[Assignment]
Among the entries below, only the lines starting at the one with "The site comprised" and ending at the one with "## E70K, A71S and F79L", both included, are to be printed exactly.

[Records shown]
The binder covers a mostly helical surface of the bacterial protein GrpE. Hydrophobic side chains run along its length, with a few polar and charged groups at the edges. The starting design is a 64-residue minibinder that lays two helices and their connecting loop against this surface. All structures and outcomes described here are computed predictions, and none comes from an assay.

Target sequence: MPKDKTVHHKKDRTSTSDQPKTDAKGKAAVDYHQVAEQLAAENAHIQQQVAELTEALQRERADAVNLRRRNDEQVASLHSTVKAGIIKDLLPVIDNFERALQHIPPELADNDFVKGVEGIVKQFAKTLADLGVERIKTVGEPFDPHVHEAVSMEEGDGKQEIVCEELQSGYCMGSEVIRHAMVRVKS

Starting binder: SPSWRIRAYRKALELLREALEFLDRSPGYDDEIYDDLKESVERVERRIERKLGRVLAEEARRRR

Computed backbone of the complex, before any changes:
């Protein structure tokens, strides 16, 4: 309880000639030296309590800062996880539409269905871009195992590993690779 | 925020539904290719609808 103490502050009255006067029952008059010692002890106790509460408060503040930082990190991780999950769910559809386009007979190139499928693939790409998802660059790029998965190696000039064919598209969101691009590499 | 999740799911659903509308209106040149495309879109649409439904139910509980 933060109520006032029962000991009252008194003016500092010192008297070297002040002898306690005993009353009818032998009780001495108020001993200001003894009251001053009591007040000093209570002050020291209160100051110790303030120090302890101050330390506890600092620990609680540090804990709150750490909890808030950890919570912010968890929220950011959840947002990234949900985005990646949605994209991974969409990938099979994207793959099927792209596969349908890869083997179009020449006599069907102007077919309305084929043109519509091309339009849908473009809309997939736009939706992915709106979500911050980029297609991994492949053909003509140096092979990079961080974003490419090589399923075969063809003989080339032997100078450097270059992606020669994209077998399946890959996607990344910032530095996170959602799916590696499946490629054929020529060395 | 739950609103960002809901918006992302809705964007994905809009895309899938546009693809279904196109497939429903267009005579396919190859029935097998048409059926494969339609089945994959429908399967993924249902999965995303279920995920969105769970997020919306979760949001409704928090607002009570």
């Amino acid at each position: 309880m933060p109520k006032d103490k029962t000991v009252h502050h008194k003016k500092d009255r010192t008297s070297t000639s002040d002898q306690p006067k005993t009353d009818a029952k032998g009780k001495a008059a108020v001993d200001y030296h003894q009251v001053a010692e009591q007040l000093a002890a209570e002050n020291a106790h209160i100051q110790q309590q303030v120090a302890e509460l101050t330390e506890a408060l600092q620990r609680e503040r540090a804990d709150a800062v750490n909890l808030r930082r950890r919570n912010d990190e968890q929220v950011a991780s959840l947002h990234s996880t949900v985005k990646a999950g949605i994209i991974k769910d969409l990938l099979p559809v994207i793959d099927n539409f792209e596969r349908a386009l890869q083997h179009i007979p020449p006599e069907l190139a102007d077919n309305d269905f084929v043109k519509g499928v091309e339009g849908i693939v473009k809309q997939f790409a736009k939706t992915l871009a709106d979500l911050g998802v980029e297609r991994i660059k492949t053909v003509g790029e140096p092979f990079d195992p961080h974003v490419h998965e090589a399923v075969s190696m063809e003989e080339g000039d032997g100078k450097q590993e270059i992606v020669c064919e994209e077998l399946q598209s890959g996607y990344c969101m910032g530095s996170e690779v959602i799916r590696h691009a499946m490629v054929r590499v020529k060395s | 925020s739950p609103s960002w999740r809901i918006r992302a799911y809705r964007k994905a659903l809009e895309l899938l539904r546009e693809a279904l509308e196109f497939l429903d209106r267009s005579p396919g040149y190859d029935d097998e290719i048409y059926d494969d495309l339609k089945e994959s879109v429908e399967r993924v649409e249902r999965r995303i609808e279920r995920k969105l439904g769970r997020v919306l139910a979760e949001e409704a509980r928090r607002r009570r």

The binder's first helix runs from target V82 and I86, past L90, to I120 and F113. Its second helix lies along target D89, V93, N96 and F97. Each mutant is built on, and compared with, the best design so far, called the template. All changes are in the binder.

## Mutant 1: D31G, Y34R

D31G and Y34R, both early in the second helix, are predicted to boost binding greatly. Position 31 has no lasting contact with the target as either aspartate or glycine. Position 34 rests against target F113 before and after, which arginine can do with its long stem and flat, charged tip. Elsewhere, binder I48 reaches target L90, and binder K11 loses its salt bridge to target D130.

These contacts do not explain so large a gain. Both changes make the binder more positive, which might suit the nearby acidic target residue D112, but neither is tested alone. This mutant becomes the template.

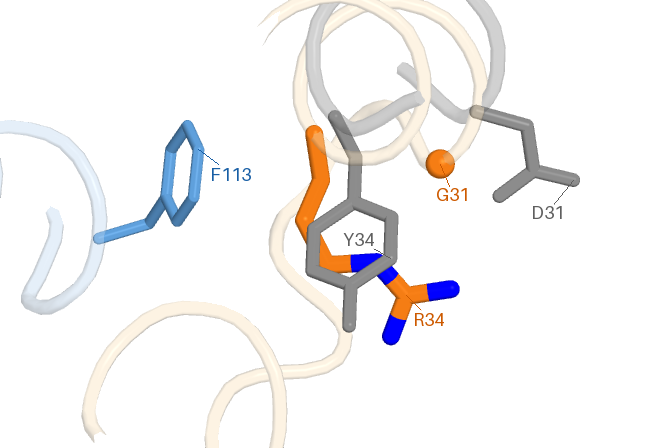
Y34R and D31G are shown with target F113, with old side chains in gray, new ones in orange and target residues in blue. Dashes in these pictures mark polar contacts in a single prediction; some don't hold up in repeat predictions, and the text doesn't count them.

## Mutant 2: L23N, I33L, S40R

---

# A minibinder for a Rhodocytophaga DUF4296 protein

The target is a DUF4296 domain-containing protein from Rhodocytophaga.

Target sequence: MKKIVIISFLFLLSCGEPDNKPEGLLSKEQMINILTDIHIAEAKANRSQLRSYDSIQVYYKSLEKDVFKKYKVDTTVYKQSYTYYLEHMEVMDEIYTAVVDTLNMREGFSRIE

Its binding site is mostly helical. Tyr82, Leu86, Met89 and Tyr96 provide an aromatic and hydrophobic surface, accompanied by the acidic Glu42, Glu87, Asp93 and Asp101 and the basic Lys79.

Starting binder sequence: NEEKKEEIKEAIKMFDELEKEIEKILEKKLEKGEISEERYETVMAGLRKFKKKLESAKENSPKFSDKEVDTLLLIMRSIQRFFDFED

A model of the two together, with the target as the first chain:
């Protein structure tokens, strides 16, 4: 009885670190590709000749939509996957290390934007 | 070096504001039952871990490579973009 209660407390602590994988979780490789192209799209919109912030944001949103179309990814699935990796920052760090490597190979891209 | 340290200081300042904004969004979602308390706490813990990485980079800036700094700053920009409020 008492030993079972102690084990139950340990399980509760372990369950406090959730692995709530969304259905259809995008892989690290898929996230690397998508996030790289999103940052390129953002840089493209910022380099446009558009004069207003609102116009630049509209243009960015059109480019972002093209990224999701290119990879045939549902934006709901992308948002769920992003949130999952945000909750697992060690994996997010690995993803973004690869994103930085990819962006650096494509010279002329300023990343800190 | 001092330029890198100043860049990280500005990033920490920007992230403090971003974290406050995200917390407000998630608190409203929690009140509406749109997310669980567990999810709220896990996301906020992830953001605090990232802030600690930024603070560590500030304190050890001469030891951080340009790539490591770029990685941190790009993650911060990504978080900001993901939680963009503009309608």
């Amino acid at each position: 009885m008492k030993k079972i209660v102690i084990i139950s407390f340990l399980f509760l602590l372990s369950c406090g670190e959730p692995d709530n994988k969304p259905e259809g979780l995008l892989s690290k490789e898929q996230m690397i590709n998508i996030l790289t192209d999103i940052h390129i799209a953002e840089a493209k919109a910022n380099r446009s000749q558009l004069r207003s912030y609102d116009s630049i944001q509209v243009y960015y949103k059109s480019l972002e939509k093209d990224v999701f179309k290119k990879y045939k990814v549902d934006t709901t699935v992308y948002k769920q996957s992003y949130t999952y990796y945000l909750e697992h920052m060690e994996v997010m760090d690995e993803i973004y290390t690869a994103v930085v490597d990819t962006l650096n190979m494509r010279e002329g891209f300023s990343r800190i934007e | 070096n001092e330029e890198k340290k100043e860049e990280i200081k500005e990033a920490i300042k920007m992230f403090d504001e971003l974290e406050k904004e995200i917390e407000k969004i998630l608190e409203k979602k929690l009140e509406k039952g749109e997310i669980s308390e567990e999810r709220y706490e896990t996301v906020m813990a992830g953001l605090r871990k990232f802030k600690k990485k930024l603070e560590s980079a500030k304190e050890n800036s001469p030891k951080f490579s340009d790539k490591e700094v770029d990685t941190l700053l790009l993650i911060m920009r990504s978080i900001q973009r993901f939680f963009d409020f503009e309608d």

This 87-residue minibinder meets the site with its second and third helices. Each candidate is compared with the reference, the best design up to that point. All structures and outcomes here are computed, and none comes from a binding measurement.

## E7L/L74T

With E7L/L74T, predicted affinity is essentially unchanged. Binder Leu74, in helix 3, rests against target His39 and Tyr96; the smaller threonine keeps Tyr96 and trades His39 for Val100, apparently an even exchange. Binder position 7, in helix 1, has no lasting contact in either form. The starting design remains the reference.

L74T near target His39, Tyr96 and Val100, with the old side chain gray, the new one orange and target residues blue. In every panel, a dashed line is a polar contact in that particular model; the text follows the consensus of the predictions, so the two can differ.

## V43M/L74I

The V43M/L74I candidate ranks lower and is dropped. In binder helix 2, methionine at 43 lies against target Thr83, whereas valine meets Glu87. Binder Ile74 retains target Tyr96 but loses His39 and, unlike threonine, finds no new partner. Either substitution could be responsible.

--

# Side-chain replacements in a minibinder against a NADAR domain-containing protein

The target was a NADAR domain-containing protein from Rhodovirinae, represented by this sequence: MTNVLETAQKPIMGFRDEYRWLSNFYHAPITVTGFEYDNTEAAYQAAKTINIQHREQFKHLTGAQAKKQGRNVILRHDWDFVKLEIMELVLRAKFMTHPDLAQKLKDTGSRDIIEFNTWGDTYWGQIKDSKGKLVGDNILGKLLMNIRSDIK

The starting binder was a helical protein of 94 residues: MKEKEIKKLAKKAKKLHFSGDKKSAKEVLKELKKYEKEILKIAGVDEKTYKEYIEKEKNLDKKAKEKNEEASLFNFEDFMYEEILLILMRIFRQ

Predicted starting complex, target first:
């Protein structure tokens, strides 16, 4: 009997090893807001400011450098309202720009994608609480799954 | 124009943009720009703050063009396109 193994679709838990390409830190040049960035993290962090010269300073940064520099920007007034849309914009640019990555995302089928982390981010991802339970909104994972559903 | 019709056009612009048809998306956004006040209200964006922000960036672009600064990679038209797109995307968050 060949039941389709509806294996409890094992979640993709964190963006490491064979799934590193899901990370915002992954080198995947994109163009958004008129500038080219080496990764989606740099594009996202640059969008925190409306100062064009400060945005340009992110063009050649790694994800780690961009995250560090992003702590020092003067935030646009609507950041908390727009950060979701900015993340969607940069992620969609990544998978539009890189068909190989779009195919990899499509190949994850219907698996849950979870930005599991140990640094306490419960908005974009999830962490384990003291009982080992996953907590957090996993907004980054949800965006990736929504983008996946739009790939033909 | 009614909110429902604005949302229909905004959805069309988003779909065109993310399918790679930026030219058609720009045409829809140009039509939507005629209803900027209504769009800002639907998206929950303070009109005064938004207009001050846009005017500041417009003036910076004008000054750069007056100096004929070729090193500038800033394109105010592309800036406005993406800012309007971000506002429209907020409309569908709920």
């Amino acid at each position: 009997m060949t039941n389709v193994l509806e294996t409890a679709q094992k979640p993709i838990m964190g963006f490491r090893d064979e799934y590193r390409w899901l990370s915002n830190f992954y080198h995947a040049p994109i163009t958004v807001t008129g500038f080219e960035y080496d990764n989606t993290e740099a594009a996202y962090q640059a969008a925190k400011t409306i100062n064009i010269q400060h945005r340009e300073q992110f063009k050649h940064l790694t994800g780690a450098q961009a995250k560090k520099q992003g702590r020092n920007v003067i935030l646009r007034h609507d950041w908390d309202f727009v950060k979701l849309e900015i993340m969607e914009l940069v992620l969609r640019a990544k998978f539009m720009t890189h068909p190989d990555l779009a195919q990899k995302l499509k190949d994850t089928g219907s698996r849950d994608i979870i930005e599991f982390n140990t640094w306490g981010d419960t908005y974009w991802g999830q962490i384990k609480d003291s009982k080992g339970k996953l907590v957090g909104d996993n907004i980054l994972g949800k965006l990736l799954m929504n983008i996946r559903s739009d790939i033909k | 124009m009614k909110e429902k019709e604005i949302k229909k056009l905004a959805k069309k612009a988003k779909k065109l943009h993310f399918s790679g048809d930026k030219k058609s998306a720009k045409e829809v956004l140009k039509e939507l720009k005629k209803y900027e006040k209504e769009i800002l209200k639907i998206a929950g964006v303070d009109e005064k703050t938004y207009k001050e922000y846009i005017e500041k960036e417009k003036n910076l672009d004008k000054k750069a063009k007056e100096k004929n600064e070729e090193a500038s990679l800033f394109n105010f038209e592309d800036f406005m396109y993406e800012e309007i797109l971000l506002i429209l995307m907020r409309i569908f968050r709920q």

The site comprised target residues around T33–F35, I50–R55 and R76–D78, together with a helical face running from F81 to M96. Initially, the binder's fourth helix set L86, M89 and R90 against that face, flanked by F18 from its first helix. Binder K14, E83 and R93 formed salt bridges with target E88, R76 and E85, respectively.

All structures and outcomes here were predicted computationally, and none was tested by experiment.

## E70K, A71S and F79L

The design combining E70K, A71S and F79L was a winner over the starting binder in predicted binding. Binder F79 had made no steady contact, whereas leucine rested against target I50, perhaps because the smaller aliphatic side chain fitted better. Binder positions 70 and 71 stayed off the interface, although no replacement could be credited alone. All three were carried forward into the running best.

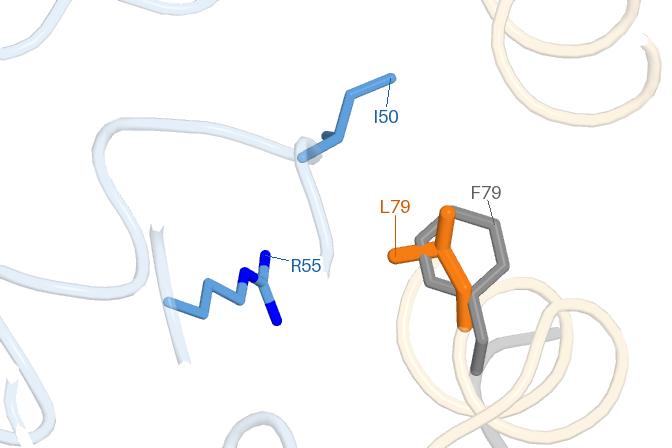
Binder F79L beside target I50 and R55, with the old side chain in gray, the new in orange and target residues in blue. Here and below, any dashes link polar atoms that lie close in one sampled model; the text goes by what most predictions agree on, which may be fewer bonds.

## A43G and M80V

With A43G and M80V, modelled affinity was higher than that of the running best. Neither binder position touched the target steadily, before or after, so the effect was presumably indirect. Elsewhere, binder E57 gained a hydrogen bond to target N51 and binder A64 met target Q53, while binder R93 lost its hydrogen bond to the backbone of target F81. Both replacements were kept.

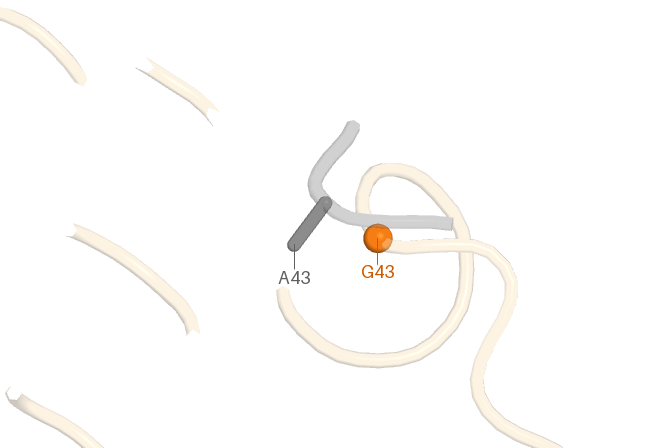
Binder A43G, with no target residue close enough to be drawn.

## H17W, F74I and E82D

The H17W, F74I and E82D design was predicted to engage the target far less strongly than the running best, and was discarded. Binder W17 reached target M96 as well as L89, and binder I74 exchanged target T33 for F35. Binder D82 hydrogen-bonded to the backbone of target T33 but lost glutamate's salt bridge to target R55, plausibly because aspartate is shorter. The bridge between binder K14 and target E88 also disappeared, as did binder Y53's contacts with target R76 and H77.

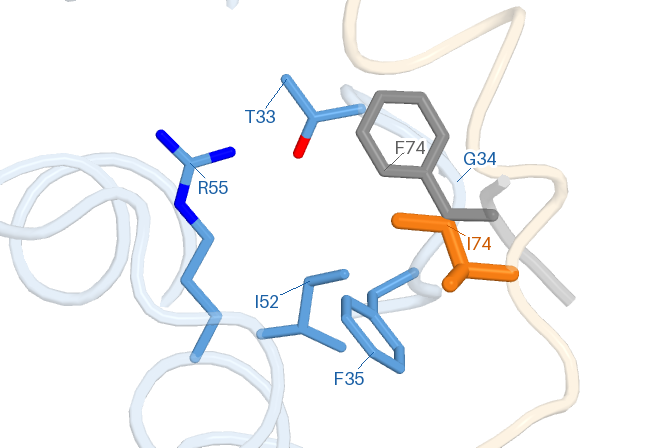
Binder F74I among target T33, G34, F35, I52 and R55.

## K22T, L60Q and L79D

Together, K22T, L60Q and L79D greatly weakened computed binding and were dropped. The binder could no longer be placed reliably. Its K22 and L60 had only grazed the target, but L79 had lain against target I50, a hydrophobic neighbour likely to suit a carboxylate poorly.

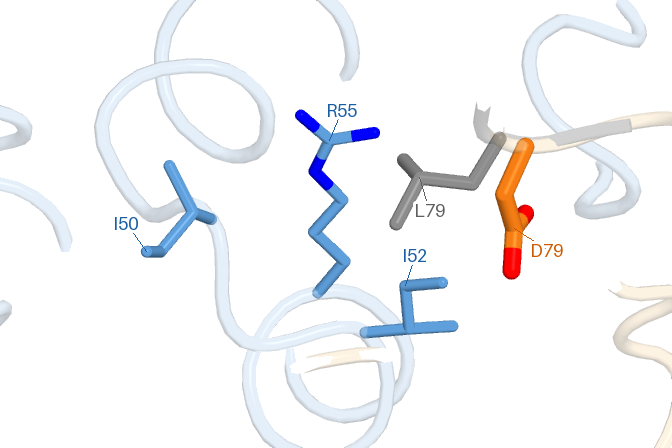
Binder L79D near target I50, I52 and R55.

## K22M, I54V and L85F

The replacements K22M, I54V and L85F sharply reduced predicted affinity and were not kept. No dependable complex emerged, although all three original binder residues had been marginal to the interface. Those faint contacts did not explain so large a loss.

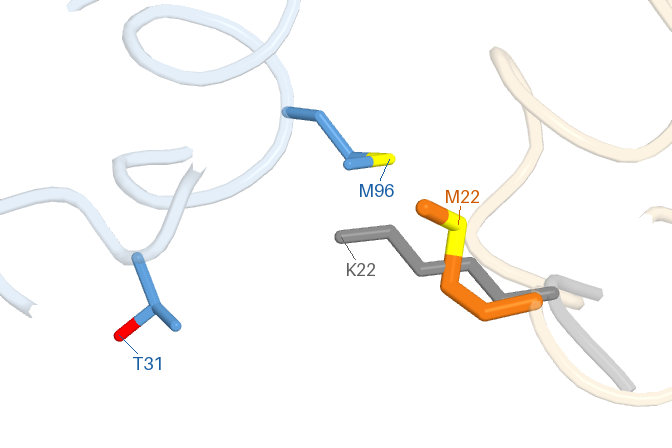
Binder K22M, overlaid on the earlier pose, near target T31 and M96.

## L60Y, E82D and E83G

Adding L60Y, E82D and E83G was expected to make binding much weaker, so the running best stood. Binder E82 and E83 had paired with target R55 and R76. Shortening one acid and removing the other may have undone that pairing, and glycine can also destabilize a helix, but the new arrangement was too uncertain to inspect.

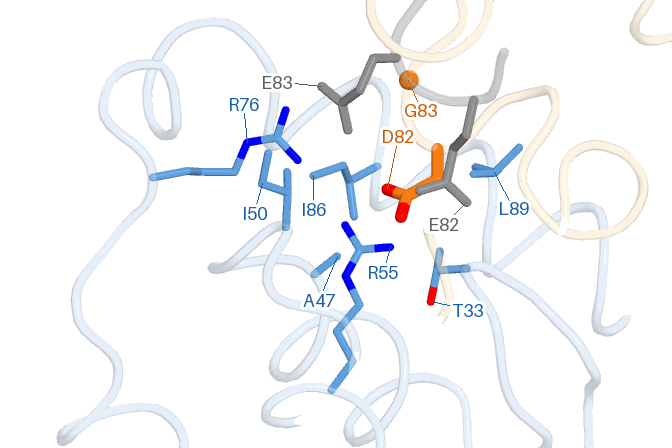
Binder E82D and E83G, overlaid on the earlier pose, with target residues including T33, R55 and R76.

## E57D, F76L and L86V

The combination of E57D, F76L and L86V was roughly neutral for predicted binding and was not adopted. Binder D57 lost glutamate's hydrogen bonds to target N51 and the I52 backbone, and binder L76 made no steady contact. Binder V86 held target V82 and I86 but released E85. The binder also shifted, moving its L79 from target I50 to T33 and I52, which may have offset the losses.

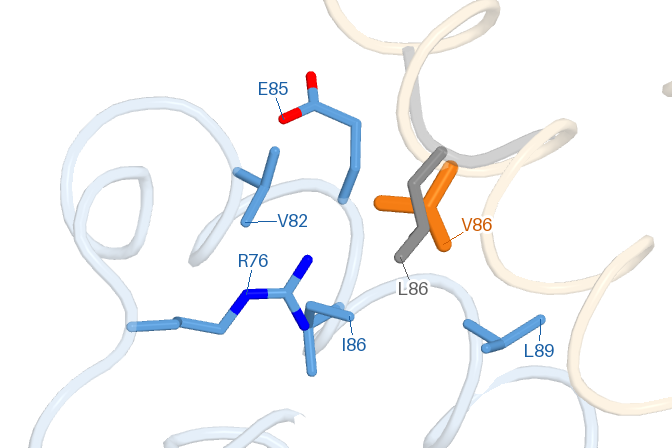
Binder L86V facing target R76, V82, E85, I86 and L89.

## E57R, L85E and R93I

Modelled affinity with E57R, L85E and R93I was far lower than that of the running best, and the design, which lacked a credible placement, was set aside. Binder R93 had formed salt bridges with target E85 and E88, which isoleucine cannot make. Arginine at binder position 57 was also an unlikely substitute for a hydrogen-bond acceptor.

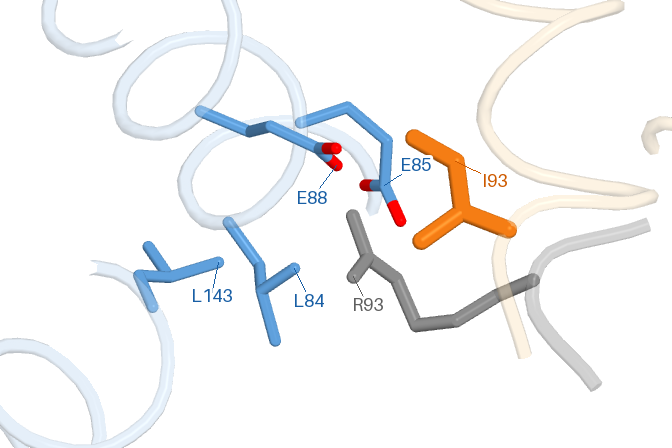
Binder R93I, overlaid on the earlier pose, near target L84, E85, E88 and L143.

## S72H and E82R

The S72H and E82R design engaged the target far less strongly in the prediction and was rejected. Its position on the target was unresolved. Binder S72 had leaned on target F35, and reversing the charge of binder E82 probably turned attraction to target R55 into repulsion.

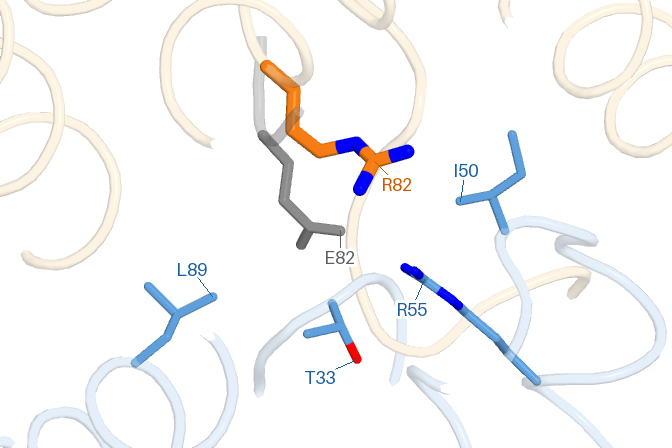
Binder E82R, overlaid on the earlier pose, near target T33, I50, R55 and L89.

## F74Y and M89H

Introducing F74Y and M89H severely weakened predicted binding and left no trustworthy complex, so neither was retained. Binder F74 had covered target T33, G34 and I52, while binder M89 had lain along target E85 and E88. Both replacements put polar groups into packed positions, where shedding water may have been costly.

[Output]
The site comprised target residues around T33–F35, I50–R55 and R76–D78, together with a helical face running from F81 to M96. Initially, the binder's fourth helix set L86, M89 and R90 against that face, flanked by F18 from its first helix. Binder K14, E83 and R93 formed salt bridges with target E88, R76 and E85, respectively.

All structures and outcomes here were predicted computationally, and none was tested by experiment.

## E70K, A71S and F79L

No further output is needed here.